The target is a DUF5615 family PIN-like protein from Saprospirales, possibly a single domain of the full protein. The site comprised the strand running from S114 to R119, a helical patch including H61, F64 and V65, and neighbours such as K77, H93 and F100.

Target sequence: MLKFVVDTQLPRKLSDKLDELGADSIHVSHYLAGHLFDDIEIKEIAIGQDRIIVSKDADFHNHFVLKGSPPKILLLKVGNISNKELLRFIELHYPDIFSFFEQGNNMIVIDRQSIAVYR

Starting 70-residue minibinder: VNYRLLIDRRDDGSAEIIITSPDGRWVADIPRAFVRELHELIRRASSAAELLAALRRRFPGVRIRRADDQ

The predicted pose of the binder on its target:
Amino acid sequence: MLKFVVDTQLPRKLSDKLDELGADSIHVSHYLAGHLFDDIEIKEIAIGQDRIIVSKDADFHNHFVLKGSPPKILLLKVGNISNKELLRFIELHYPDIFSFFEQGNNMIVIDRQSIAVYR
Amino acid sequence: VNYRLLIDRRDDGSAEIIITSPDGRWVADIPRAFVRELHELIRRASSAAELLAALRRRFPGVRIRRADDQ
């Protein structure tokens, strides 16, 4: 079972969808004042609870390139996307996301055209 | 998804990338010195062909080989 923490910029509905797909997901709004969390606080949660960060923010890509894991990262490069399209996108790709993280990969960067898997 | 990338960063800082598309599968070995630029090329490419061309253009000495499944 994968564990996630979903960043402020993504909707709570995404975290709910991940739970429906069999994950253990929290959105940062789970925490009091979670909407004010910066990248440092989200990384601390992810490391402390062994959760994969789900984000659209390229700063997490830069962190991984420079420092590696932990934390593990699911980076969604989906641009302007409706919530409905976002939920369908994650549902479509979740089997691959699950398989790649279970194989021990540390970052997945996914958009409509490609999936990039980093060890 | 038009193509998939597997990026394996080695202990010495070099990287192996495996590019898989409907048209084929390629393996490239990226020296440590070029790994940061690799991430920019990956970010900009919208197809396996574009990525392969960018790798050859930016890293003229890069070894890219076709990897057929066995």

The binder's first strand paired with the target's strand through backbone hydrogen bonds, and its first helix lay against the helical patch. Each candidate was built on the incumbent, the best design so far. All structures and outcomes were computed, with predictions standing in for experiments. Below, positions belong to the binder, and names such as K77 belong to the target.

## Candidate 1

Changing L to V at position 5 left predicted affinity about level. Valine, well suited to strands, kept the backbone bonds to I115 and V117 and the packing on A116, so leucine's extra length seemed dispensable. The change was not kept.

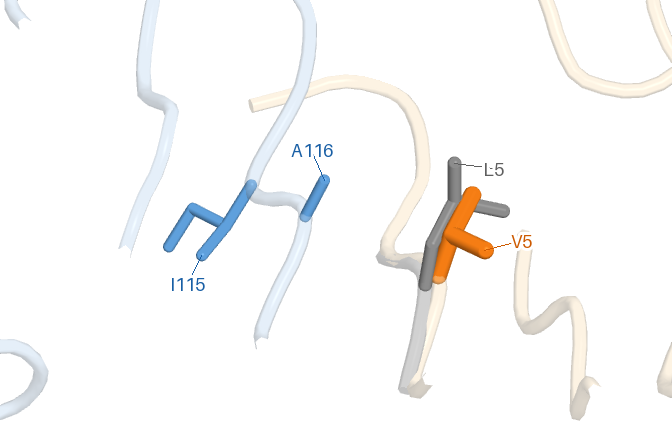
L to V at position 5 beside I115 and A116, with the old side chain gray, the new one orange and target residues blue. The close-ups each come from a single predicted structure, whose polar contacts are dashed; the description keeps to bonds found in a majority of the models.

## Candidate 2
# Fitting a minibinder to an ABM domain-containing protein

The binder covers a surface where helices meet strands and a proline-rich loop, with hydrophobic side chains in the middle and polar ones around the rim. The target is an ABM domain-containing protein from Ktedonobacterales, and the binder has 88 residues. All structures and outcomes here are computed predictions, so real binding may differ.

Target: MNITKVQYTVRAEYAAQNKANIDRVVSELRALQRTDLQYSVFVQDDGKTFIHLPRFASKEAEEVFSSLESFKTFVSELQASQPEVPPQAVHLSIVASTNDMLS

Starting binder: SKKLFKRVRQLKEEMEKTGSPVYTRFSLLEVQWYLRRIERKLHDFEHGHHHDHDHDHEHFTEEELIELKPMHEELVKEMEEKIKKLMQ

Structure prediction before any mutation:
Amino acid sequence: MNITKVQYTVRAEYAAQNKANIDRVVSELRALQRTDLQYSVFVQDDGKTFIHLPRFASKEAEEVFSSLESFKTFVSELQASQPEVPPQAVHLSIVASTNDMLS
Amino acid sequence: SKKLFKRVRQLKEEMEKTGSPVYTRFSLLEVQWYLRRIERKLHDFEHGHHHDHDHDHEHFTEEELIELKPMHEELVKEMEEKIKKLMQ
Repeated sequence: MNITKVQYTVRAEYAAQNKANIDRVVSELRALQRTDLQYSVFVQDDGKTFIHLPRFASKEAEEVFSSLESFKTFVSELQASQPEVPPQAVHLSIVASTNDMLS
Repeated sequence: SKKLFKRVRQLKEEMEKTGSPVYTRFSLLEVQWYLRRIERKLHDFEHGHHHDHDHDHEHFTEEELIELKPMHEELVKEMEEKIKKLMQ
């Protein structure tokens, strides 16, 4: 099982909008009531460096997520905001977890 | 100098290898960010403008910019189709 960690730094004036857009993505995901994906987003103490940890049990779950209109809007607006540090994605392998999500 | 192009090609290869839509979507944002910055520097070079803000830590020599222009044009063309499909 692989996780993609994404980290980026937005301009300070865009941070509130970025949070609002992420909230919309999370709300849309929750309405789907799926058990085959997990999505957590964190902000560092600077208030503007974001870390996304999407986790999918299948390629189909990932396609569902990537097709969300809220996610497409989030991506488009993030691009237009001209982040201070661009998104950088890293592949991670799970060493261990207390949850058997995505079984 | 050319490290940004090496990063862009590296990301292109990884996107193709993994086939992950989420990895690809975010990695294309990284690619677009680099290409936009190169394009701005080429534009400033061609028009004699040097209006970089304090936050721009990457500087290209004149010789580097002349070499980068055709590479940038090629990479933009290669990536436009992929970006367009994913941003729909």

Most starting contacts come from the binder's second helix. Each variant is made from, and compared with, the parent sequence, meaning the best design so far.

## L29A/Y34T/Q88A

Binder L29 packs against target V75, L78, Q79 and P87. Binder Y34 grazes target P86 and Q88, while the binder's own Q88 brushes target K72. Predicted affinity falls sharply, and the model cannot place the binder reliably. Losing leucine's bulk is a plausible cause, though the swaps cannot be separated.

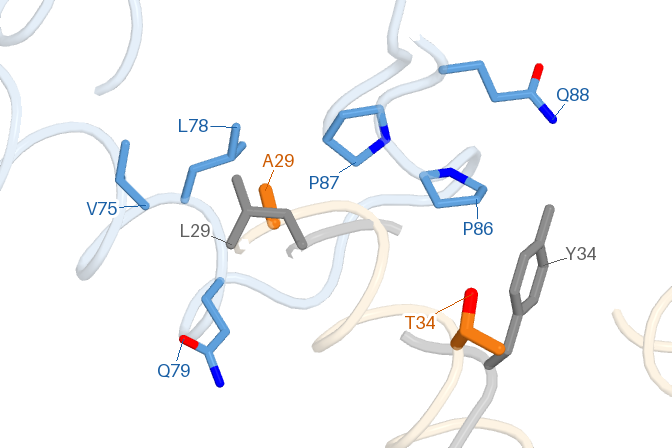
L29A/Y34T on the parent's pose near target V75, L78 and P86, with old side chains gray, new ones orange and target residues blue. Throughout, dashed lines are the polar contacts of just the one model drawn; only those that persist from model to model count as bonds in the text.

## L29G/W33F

→ What the task requires
Nothing but the lines from the line with "Binder L29 packs" through the end of the listing should appear in the answer, each duplicated exactly, without pictures.

→ Your response
Binder L29 packs against target V75, L78, Q79 and P87. Binder Y34 grazes target P86 and Q88, while the binder's own Q88 brushes target K72. Predicted affinity falls sharply, and the model cannot place the binder reliably. Losing leucine's bulk is a plausible cause, though the swaps cannot be separated.

L29A/Y34T on the parent's pose near target V75, L78 and P86, with old side chains gray, new ones orange and target residues blue. Throughout, dashed lines are the polar contacts of just the one model drawn; only those that persist from model to model count as bonds in the text.

## L29G/W33F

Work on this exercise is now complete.